Filter the entries down to the lines holding "only", then copy those lines.
-------- TASK INPUT
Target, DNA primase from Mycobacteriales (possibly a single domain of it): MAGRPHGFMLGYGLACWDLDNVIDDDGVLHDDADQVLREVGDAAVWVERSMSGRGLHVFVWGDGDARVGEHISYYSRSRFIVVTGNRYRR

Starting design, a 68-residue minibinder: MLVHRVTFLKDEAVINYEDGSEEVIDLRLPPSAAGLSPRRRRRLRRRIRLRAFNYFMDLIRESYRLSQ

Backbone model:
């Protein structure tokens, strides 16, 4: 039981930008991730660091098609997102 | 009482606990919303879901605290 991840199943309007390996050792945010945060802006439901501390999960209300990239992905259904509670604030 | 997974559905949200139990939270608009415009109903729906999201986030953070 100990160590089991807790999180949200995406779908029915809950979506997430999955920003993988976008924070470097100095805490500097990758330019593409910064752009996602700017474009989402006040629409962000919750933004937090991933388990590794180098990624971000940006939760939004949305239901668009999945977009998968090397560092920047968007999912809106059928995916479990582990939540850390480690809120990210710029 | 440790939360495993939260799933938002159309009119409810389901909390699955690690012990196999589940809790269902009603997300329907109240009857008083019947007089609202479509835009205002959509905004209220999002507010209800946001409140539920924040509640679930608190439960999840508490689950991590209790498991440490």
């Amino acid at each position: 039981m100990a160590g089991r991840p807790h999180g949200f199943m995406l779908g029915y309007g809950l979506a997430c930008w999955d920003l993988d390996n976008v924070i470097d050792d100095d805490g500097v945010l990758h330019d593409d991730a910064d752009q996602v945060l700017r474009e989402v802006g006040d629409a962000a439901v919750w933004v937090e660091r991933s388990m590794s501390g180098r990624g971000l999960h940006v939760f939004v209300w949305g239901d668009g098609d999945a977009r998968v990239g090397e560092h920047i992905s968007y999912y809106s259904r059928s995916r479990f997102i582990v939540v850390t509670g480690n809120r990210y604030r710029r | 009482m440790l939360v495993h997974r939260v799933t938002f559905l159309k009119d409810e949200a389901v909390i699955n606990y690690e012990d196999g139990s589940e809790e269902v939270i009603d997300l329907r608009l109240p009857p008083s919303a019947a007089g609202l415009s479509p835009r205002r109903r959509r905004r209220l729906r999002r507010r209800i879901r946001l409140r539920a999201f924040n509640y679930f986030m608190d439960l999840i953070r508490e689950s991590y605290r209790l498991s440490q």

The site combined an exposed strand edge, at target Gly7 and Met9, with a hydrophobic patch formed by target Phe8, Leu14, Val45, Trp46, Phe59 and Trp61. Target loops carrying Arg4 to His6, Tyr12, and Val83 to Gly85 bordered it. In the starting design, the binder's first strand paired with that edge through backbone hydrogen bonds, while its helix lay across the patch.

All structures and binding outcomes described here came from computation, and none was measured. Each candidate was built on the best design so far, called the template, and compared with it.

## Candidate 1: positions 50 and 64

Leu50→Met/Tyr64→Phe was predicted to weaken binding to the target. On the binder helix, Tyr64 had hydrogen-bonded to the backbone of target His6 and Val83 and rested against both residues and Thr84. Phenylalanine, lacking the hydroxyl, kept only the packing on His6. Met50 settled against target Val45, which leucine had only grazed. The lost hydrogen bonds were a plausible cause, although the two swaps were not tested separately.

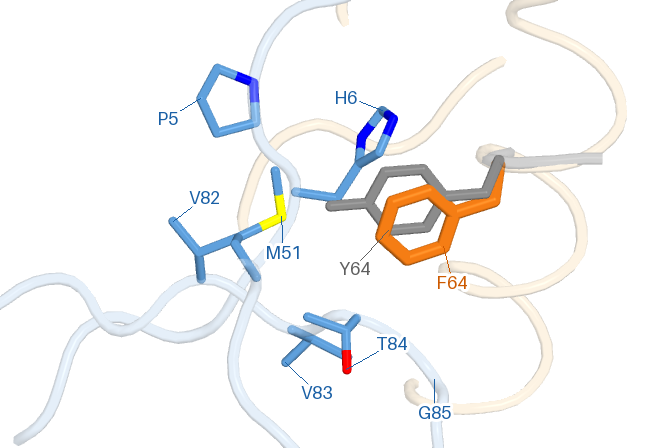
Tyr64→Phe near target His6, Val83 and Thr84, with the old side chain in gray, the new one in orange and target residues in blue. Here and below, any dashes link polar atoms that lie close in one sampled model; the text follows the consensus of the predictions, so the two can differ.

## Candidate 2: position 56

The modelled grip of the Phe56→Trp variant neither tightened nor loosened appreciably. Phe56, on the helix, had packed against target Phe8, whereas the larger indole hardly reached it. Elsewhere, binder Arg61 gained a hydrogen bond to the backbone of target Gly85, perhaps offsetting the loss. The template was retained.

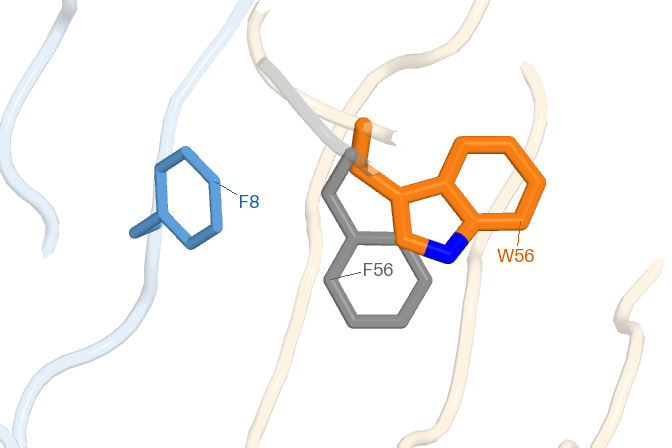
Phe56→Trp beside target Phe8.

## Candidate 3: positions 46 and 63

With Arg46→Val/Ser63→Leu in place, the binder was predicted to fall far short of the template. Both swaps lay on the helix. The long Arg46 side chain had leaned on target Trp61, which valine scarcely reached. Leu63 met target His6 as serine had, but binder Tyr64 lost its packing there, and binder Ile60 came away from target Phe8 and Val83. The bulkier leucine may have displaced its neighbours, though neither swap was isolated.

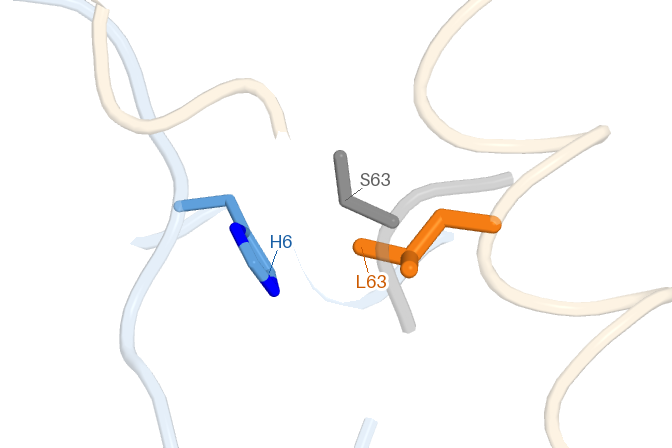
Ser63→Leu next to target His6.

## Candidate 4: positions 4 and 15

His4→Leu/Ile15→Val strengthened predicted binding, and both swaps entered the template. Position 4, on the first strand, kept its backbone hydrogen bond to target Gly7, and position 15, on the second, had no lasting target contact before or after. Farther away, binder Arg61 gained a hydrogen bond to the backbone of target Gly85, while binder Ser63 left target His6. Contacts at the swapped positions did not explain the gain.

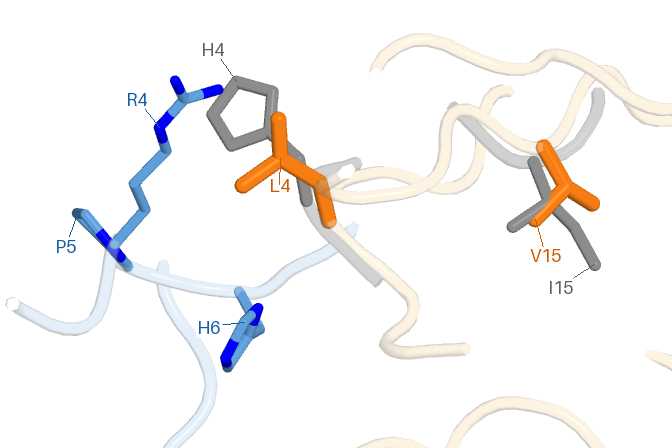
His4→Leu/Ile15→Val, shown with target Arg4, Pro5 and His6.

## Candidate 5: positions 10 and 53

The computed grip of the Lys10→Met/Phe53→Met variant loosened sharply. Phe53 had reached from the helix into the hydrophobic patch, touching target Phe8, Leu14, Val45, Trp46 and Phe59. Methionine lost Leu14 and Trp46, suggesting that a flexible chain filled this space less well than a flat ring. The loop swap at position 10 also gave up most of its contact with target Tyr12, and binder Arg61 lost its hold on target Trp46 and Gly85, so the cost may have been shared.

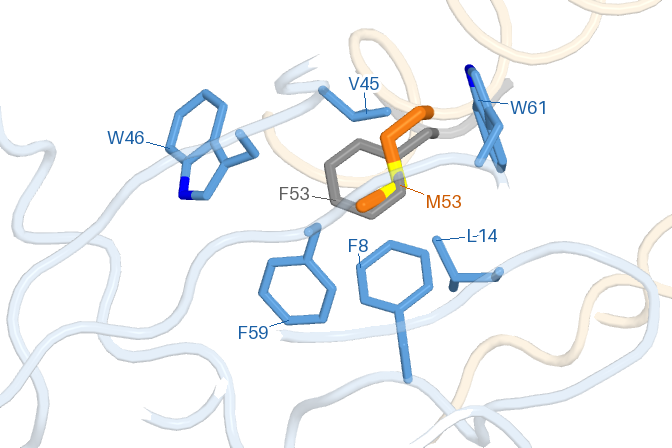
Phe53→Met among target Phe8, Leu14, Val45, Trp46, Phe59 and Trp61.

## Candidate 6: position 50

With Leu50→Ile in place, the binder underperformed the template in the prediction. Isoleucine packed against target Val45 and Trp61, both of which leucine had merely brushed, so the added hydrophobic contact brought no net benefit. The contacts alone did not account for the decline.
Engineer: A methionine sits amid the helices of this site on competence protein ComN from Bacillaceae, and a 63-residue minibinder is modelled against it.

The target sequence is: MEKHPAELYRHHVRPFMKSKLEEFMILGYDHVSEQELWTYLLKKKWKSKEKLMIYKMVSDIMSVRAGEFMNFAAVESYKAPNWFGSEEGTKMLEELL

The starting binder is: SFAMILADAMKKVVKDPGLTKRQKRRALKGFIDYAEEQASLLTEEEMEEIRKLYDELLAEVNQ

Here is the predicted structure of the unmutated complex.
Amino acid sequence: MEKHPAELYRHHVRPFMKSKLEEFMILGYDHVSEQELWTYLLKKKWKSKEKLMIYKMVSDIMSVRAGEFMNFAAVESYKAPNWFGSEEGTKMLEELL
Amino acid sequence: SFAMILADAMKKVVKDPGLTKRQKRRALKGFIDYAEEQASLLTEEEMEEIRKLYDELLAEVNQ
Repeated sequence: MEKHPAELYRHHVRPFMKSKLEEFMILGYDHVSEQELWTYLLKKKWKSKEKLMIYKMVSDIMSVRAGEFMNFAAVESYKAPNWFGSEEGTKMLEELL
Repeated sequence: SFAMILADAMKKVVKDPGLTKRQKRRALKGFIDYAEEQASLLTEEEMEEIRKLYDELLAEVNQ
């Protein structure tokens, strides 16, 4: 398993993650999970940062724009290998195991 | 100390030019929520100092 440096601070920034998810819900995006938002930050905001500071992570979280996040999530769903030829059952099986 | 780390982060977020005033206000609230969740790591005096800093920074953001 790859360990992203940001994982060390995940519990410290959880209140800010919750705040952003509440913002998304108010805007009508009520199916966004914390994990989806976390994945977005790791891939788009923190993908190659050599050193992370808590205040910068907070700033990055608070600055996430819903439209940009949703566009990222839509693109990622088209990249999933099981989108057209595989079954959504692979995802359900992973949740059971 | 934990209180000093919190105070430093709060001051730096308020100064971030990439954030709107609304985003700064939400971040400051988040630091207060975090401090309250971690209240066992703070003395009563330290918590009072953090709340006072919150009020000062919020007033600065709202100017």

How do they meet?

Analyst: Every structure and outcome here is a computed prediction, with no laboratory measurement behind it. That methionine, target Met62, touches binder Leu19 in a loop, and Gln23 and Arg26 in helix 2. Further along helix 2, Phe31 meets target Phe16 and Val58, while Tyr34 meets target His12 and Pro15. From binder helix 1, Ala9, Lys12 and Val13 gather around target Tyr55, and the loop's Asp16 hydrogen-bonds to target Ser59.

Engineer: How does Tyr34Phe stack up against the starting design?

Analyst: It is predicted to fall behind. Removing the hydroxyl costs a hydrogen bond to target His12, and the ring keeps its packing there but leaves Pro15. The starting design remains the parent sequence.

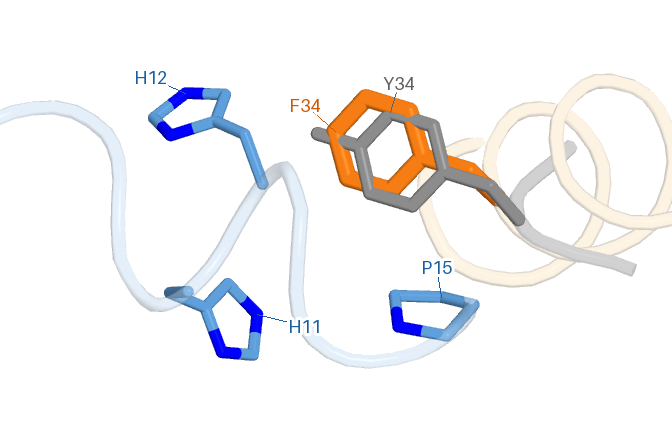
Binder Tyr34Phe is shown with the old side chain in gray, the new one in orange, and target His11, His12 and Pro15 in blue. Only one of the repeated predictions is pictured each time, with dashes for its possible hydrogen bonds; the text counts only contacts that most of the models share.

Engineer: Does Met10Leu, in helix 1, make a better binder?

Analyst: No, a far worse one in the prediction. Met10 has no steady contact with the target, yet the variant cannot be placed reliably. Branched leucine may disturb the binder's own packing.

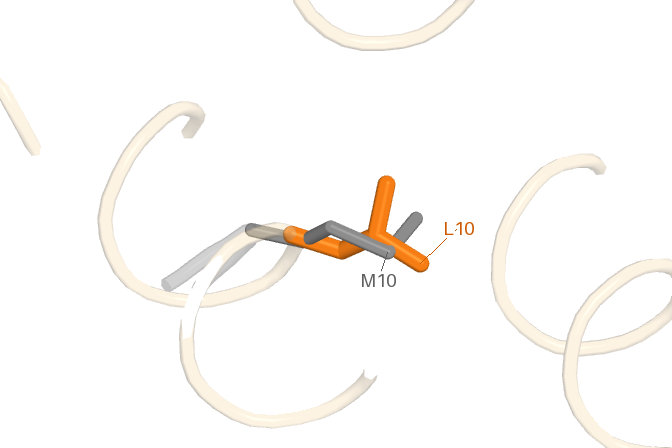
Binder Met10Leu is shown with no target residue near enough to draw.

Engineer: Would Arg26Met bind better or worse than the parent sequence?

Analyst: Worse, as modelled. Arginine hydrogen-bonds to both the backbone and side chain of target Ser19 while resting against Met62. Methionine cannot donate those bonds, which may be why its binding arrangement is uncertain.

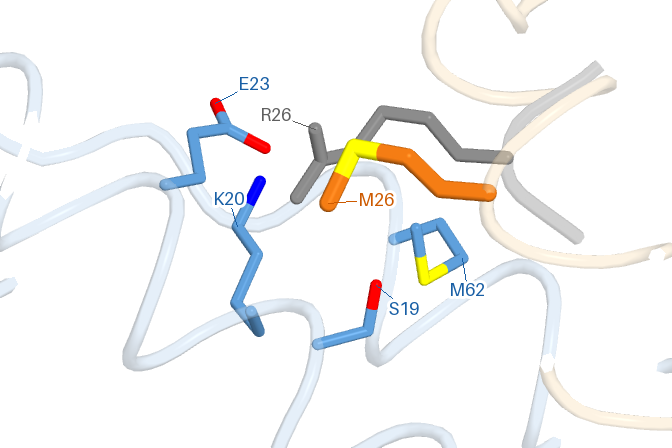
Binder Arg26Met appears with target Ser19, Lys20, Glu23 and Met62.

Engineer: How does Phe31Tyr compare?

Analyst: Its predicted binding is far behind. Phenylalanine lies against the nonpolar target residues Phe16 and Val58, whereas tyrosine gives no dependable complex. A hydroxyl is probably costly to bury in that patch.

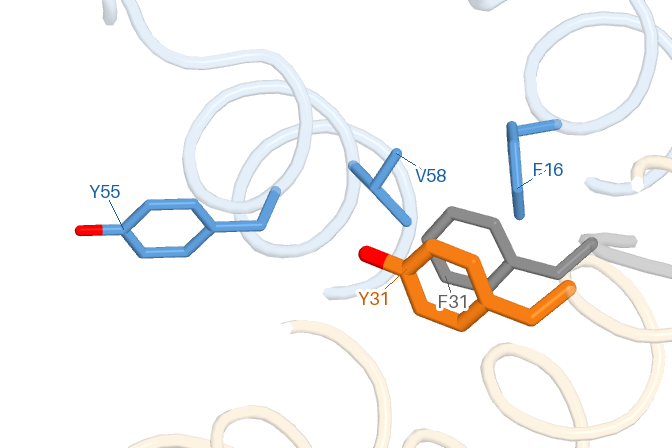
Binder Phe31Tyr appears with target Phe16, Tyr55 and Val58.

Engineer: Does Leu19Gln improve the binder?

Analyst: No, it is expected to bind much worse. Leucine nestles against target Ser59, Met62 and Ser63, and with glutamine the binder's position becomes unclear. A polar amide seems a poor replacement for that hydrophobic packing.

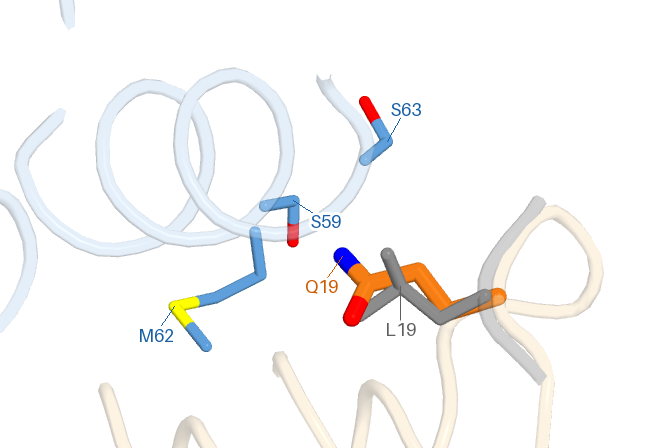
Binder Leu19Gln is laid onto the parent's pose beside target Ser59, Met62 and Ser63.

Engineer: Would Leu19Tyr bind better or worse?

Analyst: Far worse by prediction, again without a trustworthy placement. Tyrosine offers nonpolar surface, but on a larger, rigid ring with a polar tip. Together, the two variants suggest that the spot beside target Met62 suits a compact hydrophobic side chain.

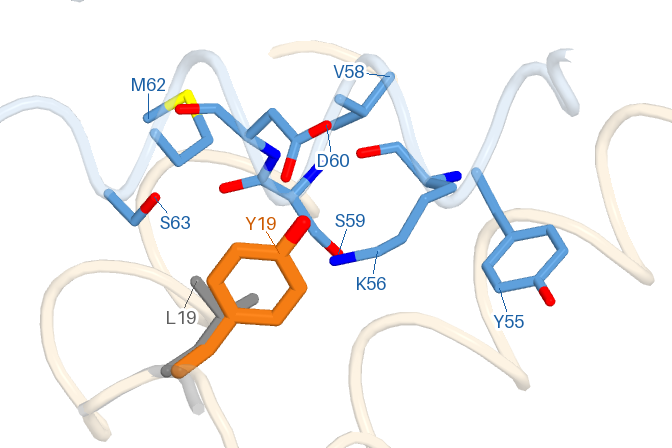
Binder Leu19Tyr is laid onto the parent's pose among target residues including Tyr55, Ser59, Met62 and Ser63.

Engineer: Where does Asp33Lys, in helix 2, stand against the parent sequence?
----------------
■ SOLUTION
Leu50→Met/Tyr64→Phe was predicted to weaken binding to the target. On the binder helix, Tyr64 had hydrogen-bonded to the backbone of target His6 and Val83 and rested against both residues and Thr84. Phenylalanine, lacking the hydroxyl, kept only the packing on His6. Met50 settled against target Val45, which leucine had only grazed. The lost hydrogen bonds were a plausible cause, although the two swaps were not tested separately.
Binder Tyr34Phe is shown with the old side chain in gray, the new one in orange, and target His11, His12 and Pro15 in blue. Only one of the repeated predictions is pictured each time, with dashes for its possible hydrogen bonds; the text counts only contacts that most of the models share.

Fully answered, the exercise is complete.